Buy And Sell Notes Apr 2026
The borrower has stopped paying. These are bought at deep discounts (often 30–60 cents on the dollar). The strategy here is "workout" or "liquidation": you either help the borrower re-perform, or you foreclose and take the property for a fraction of its market value. 3. The Power of the "Discount"
If you buy a "second" mortgage and the "first" mortgage forecloses, your investment can be wiped out completely.
Buying and selling notes is the ultimate "passive" real estate play. You have no tenants, no toilets, and no termites. You simply own the debt. However, it requires a high "financial IQ" to navigate the legalities of the paperwork and the nuances of the discount. buy and sell notes
If a borrower files for Chapter 13, a judge could potentially "cram down" the interest rate or terms of your note.
In physical real estate, you check the roof. In notes, you check the . The borrower has stopped paying
You must ensure there is a clear, legal paper trail from the original lender to the current seller. If the "allonge" (the endorsement) is missing, you may not legally own the debt.

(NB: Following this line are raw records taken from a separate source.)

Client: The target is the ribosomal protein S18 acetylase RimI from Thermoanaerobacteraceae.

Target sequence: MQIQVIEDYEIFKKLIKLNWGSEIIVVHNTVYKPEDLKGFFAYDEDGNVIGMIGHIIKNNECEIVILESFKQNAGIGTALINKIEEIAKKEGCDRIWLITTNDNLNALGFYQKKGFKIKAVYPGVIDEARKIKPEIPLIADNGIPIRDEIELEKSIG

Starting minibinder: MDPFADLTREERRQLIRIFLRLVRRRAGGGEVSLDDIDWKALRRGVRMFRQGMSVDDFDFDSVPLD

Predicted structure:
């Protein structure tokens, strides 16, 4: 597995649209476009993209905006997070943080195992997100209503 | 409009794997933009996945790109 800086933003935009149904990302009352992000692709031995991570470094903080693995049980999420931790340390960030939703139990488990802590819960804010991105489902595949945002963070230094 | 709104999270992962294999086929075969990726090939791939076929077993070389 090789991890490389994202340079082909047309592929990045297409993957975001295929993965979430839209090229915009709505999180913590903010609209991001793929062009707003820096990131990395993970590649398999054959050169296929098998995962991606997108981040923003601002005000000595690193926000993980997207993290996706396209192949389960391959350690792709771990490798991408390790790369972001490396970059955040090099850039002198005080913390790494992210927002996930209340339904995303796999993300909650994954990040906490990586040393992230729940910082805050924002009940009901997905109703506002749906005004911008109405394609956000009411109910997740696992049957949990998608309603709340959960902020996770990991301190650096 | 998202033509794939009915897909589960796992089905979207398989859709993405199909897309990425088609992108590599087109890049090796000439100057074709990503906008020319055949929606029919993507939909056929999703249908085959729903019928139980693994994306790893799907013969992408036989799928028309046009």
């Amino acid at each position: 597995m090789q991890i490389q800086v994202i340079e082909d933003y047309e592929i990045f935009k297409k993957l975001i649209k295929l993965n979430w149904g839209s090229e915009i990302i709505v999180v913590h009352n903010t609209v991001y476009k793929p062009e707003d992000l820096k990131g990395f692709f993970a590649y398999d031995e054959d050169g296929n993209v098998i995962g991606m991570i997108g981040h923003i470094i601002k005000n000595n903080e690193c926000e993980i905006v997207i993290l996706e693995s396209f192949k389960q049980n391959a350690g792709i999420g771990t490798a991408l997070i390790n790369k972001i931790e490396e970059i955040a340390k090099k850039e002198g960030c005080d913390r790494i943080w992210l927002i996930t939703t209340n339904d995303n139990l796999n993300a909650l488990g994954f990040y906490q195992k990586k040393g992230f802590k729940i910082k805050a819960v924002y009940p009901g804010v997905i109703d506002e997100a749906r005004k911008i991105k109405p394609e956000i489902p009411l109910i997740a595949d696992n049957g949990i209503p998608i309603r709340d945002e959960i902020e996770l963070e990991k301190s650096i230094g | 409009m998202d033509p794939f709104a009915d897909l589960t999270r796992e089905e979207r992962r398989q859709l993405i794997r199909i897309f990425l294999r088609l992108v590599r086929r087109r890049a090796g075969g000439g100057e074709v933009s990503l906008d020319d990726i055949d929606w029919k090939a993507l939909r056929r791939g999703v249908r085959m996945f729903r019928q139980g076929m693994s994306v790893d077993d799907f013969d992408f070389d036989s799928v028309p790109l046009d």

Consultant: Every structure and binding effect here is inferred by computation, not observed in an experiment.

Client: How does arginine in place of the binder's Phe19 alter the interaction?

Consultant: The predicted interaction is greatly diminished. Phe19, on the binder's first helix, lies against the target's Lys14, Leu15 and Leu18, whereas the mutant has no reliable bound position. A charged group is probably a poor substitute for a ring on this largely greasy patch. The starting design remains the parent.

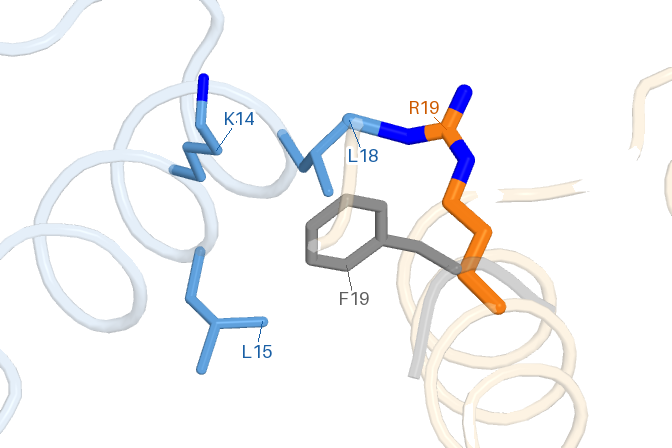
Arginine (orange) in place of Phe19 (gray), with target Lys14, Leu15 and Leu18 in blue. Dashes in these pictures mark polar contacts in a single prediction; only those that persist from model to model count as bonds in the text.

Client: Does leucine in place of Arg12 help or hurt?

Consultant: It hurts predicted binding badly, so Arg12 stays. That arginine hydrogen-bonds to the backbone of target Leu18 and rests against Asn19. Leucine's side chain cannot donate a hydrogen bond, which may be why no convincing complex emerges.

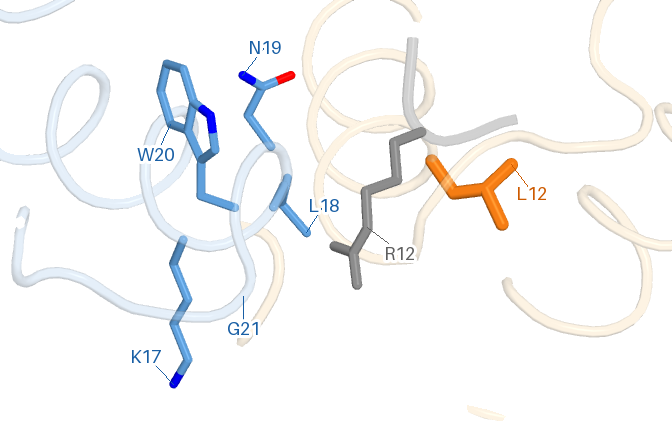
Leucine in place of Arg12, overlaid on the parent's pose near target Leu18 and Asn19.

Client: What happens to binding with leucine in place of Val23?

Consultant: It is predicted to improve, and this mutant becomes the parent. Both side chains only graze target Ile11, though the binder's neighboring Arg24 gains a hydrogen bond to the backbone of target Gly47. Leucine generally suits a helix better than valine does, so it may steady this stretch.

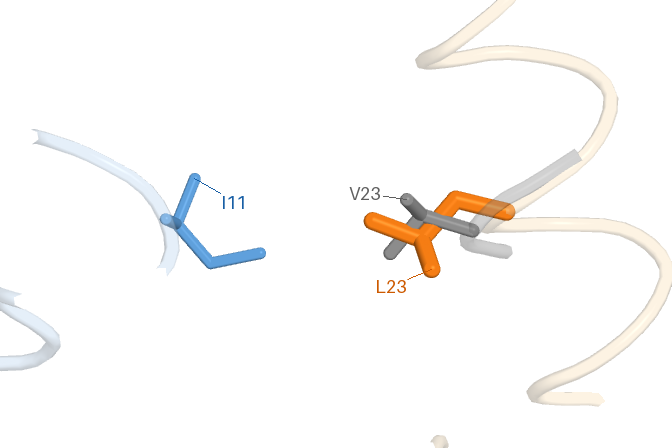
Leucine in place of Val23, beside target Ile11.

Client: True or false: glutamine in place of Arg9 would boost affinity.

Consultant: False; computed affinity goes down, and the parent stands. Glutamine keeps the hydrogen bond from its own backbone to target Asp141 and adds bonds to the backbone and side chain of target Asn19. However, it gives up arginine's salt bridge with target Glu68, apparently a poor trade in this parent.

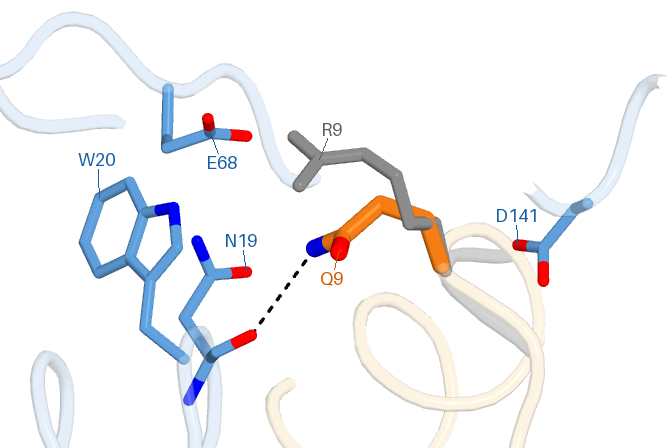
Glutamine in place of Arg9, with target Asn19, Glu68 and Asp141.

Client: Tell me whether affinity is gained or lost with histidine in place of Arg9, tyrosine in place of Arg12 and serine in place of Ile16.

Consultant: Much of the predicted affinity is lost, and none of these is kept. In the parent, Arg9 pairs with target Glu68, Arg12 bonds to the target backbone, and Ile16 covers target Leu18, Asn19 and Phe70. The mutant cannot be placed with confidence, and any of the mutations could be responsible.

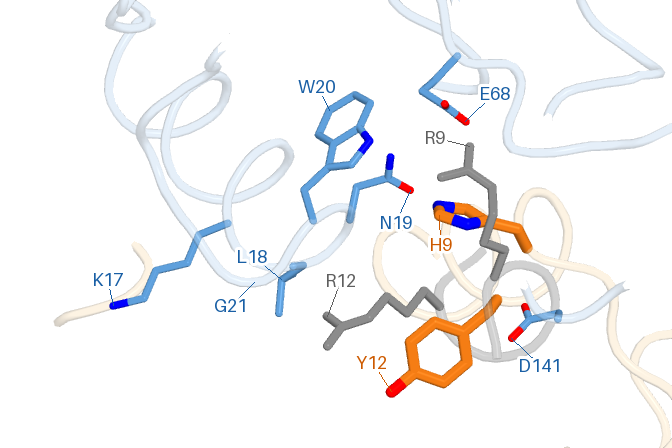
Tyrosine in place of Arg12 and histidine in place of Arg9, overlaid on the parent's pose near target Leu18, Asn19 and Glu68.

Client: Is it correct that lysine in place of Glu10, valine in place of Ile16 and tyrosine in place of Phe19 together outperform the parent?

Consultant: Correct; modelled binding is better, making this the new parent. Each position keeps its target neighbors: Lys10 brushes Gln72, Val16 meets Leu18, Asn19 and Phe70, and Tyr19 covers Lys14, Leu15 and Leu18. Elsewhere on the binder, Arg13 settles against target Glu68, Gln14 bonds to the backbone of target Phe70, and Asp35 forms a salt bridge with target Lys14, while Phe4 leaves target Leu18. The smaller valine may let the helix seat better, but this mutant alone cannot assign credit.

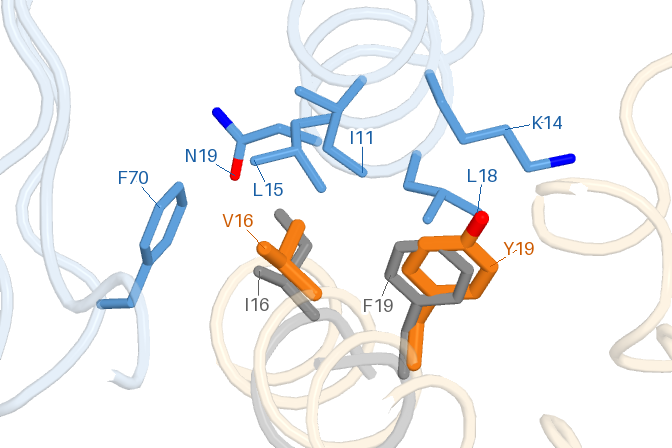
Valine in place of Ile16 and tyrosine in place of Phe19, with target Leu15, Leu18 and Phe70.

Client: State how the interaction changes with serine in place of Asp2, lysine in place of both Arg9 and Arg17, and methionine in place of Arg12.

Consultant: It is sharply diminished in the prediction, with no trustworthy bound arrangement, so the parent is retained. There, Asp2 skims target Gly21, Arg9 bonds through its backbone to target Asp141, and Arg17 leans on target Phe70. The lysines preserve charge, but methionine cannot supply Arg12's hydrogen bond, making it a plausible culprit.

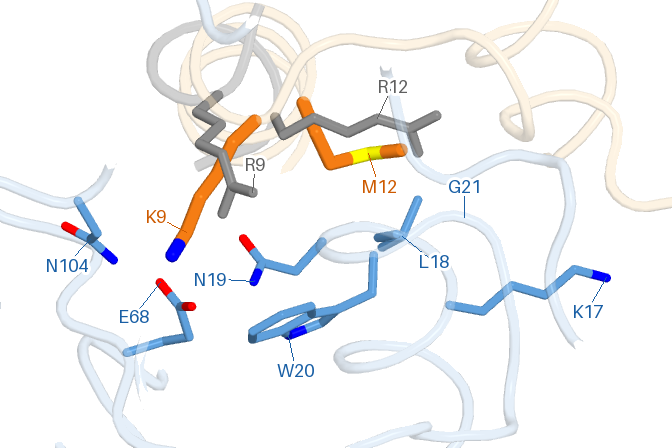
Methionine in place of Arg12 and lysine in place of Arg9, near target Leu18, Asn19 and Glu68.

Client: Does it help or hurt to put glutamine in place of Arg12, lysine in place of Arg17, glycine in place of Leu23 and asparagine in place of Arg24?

For performing notes, "seasoning" (a history of 12+ months of on-time payments) is gold. 5. Why Sell a Note? You have no tenants, no toilets, and no termites
Buying and selling "notes"—specifically real estate mortgage notes—is the "invisible" side of property investing. While most people focus on the physical structure, note investors focus on the . When you buy a note, you aren’t buying a house; you are buying a legal promise to pay, effectively stepping into the shoes of the bank.